Your assignment - Take the line with "Engineer: And G102S alone?" as the first and the last line of the data as the end. Write out both and every line between exactly, except pictures.

Data under study -
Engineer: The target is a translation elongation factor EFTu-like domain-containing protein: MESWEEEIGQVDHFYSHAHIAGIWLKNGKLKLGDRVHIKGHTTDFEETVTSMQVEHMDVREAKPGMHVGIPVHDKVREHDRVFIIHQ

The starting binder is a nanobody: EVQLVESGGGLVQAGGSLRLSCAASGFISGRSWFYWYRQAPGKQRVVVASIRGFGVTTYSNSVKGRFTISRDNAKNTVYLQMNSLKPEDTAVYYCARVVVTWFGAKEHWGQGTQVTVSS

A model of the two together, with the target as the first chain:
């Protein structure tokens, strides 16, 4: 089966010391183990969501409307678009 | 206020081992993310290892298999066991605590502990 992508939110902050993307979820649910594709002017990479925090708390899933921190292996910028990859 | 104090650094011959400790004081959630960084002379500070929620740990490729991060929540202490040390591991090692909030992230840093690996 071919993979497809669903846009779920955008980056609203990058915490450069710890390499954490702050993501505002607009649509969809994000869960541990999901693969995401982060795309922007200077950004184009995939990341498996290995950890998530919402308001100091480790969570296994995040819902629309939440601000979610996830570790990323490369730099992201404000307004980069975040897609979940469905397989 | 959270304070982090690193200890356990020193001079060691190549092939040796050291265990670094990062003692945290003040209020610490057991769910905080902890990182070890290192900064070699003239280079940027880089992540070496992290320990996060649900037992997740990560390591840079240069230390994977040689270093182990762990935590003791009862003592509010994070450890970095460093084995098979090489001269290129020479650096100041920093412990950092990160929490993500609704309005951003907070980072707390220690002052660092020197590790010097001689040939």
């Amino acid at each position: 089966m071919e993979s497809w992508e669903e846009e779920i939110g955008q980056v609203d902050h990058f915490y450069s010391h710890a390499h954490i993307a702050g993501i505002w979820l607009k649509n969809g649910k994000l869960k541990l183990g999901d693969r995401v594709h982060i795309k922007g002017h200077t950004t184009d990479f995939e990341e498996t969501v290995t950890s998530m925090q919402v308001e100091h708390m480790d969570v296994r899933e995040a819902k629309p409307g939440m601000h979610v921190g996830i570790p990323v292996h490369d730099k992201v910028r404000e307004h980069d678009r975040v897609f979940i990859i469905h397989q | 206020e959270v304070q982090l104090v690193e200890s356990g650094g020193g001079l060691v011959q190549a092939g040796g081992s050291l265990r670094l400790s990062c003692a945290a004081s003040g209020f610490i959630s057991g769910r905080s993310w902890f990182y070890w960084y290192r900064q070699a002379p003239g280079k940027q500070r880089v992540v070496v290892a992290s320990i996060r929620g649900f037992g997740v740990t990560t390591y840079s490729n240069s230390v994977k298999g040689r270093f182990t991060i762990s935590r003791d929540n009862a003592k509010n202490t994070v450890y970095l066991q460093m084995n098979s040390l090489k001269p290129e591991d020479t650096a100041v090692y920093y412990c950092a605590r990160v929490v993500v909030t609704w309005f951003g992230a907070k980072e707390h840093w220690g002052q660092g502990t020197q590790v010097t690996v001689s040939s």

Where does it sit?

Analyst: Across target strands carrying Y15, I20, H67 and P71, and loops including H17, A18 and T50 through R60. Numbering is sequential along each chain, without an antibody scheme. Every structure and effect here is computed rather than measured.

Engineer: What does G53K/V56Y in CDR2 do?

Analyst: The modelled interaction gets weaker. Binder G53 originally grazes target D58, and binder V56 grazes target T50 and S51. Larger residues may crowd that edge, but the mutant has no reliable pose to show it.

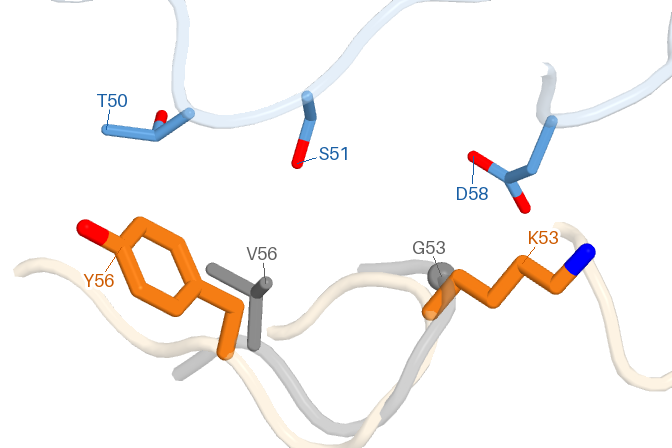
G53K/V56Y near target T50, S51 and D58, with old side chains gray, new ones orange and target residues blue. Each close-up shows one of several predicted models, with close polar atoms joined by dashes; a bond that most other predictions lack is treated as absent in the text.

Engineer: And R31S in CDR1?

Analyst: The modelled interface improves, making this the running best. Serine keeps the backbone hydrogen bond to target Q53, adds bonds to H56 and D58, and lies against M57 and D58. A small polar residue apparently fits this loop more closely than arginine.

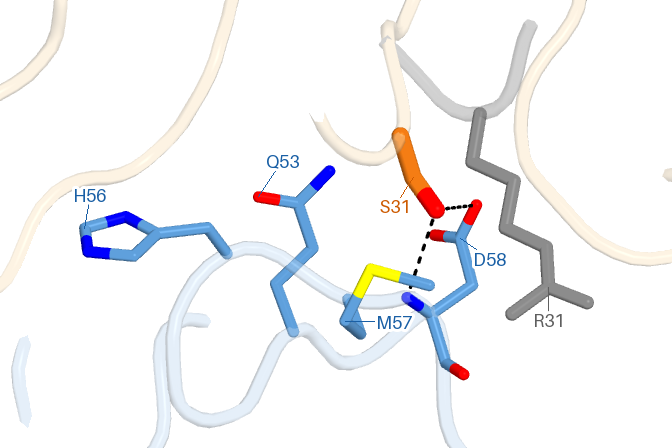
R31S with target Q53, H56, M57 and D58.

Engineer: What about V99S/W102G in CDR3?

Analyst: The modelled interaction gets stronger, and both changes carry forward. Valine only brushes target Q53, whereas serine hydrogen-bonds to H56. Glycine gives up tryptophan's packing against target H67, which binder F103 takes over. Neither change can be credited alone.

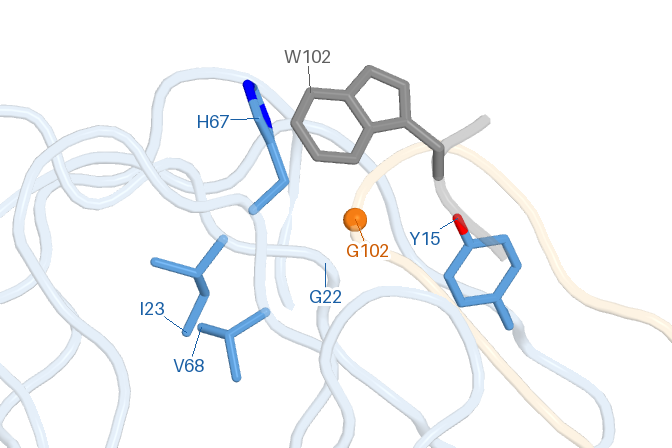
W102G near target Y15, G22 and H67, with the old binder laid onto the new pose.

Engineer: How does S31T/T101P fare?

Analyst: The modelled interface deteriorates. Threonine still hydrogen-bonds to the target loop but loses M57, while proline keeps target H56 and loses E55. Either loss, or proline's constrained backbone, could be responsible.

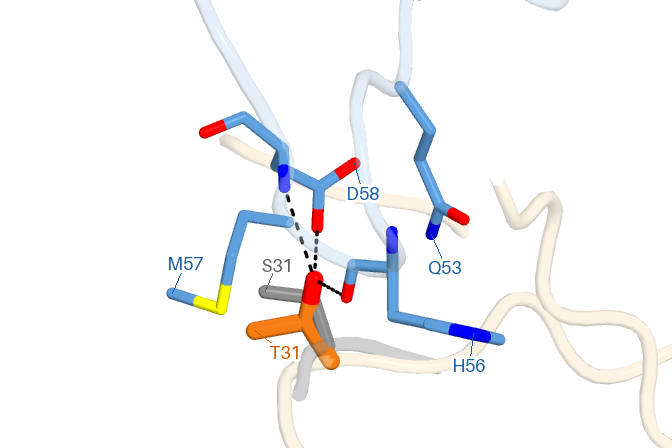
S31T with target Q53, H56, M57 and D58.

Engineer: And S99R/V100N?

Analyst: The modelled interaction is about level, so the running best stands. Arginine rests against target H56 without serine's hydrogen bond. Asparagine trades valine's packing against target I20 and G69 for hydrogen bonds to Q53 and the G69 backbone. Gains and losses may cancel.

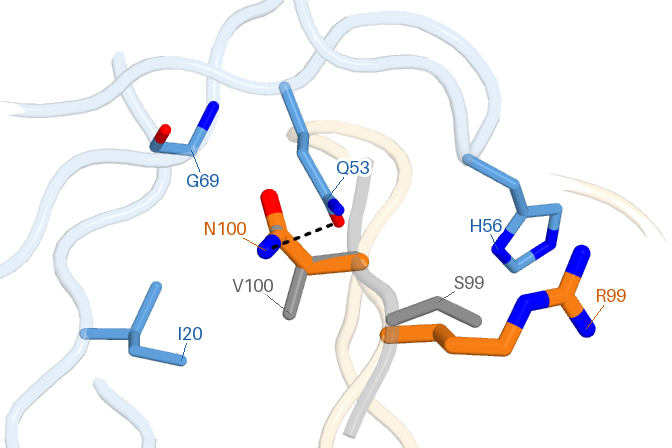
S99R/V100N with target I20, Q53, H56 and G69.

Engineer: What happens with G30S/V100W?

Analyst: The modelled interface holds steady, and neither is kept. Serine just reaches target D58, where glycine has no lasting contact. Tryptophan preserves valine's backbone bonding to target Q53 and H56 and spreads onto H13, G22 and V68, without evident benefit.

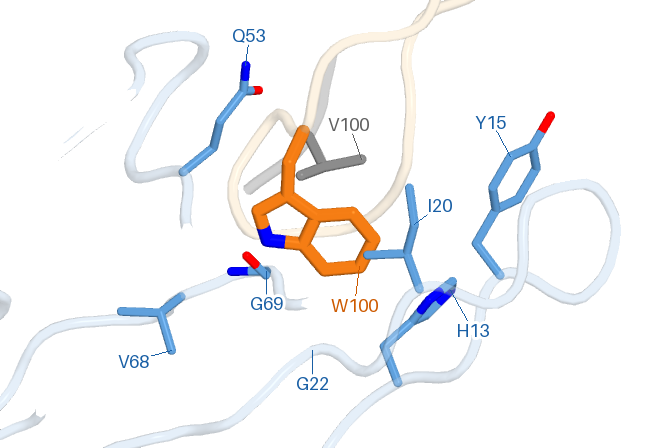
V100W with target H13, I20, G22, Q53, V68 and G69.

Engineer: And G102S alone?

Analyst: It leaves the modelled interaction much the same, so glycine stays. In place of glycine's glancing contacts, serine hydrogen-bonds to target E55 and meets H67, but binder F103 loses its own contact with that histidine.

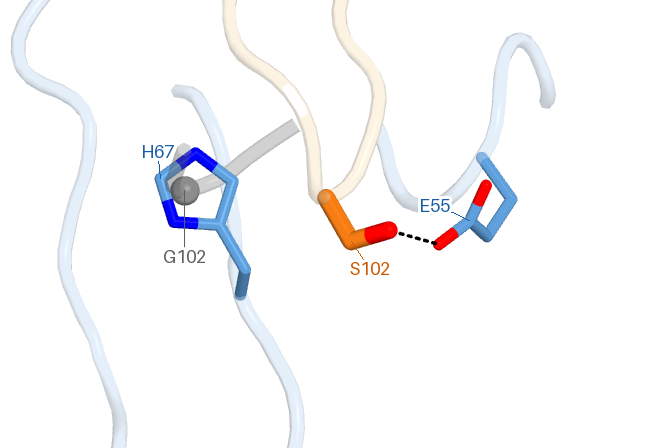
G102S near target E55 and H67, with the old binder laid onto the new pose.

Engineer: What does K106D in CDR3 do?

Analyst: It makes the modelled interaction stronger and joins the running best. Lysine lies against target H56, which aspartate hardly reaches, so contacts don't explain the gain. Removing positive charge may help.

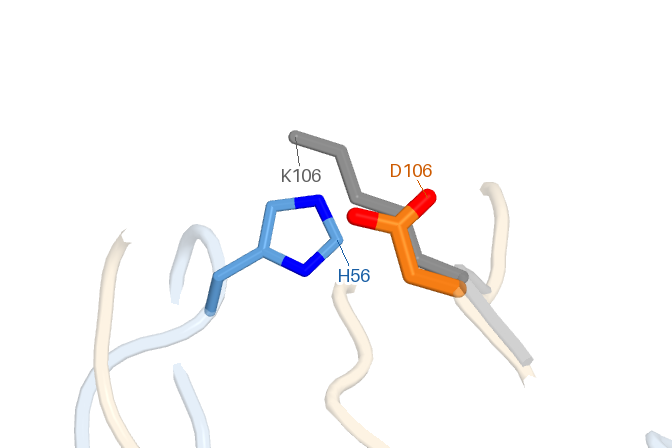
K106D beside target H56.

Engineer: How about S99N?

Your solution -
Engineer: And G102S alone?

Analyst: It leaves the modelled interaction much the same, so glycine stays. In place of glycine's glancing contacts, serine hydrogen-bonds to target E55 and meets H67, but binder F103 loses its own contact with that histidine.

G102S near target E55 and H67, with the old binder laid onto the new pose.

Engineer: What does K106D in CDR3 do?

Analyst: It makes the modelled interaction stronger and joins the running best. Lysine lies against target H56, which aspartate hardly reaches, so contacts don't explain the gain. Removing positive charge may help.

K106D beside target H56.

Engineer: How about S99N?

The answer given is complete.